Thus, restaurateurs have been exchanging human staff for server robots that can ferry dishes to and from the tables. They only need to be paid for once, after all.
For example, No Brand Burger, a fast-food chain in South Korea, is using robots to take orders, prepare food, and bring meals out to diners.
Customers order and pay via touchscreen – their request is sent to the kitchen where a cooking machine heats up the buns and patties. When the meal is ready, human workers add toppings to the burger.
According to the Korean Association of Robot Industry, around 5,000 such robots were operating in Korean restaurants in 2022, up 67% from 2021. This year, the number will probably double, Financial Times reports.
The problem, at least in the eyes of South Korea’s domestic robotics industry leaders, is that the government programmes designed to encourage the adoption of robots do not favor their own.
In other words, the country where the robot is made does not matter. This means that China can offer robots that might be priced as much as a fifth cheaper than Korean ones, and cost between $7,000 and $22,000.
Unsurprisingly, Chinese manufacturers produced north of 70% of the robots active in South Korea in 2023. What’s more, the quality is not actually lower.

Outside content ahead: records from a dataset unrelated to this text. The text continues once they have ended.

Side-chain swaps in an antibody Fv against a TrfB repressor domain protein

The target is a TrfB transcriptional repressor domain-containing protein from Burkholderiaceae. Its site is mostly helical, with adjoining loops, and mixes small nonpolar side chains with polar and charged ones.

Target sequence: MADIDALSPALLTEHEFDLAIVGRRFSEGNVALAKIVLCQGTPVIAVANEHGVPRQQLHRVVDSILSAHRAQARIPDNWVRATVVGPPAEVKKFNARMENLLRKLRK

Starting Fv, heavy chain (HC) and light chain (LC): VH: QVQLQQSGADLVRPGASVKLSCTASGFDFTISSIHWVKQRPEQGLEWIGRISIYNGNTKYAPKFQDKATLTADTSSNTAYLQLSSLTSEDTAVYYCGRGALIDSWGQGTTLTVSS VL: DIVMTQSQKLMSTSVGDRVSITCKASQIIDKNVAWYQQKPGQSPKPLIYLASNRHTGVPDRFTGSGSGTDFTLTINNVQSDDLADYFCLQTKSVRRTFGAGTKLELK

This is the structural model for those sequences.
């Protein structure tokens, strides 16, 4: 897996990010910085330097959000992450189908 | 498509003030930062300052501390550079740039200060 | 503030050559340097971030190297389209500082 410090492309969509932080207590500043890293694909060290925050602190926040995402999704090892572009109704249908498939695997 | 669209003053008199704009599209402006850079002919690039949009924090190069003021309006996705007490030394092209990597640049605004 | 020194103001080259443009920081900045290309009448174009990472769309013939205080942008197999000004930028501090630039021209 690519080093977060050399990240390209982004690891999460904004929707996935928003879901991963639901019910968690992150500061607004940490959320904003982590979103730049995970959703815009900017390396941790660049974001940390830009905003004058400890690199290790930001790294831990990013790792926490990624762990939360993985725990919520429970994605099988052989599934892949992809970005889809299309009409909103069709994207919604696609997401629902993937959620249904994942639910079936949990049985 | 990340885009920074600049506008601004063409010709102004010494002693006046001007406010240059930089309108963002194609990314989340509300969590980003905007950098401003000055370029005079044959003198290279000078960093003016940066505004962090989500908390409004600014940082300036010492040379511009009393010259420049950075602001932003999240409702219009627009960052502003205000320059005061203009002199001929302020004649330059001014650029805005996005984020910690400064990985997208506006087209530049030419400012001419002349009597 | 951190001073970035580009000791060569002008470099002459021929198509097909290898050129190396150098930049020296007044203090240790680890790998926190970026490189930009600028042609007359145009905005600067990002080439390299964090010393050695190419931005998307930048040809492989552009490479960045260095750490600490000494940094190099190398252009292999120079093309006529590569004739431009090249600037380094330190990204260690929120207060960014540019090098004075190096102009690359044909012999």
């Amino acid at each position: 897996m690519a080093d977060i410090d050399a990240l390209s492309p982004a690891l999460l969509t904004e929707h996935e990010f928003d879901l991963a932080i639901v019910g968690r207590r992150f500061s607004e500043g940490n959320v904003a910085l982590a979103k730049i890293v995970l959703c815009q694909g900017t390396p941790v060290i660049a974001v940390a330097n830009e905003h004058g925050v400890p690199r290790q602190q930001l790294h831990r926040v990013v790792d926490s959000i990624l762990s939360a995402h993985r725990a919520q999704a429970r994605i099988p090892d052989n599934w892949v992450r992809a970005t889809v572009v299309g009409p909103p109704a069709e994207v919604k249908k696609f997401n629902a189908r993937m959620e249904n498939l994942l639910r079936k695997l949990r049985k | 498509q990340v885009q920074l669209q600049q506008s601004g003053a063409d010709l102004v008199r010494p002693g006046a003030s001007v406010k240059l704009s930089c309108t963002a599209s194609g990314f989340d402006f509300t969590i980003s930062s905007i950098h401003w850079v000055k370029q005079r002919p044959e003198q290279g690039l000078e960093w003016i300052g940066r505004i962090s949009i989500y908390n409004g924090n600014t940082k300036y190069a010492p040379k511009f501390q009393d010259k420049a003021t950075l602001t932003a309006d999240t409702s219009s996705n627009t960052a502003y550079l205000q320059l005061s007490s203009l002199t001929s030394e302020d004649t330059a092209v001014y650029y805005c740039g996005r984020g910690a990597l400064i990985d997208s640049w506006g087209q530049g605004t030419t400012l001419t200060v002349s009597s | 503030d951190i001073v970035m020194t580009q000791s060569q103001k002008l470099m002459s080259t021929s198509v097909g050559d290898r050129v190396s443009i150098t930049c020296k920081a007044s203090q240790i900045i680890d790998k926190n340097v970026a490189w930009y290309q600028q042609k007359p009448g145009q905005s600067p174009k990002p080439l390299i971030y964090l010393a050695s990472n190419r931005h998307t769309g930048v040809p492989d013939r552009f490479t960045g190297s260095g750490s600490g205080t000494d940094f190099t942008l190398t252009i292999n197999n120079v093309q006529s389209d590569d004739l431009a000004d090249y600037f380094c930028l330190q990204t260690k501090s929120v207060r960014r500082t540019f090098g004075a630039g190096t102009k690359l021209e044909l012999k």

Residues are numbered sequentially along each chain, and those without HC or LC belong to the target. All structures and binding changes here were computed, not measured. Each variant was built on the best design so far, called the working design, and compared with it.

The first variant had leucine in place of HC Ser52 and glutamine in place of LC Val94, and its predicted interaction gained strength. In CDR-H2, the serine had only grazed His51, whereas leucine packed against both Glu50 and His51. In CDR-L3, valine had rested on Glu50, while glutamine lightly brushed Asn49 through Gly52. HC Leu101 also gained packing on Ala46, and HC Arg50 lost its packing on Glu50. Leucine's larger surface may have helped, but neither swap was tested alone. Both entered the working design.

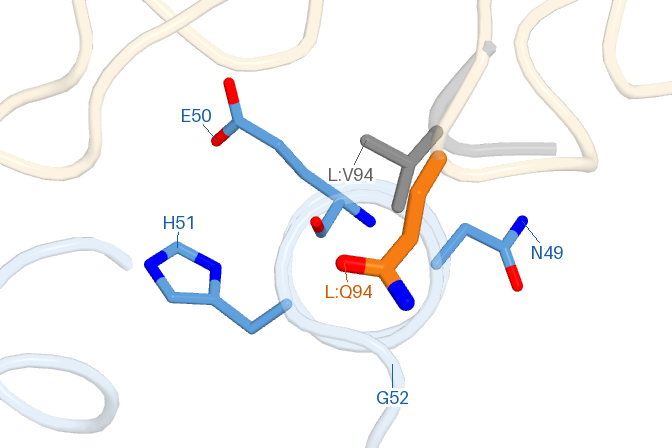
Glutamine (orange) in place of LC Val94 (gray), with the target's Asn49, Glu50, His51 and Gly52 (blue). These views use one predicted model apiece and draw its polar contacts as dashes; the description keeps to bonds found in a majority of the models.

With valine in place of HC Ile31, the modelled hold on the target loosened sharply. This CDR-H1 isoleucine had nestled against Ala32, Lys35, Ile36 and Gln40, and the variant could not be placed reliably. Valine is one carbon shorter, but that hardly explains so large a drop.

The market for service robots in South Korea is expected to almost double its sales from $530mn this year to $1bn in 2026. But local companies worry that the government is not willing to offer meaningful subsidies. Besides, Seoul doesn’t impose tariffs on imported Chinese robots – unlike the United States, for example.
It’s easy to forget, though, that the server robots are still taking over from humans, and the labor shortages could be more easily solved if business owners simply paid their workers more.
In the US, a robot server costs around $15,000 to buy while a human server costs between $5,000 and $6,000 a month, and takes days off, one restaurant owner in Michigan told South China Morning Post.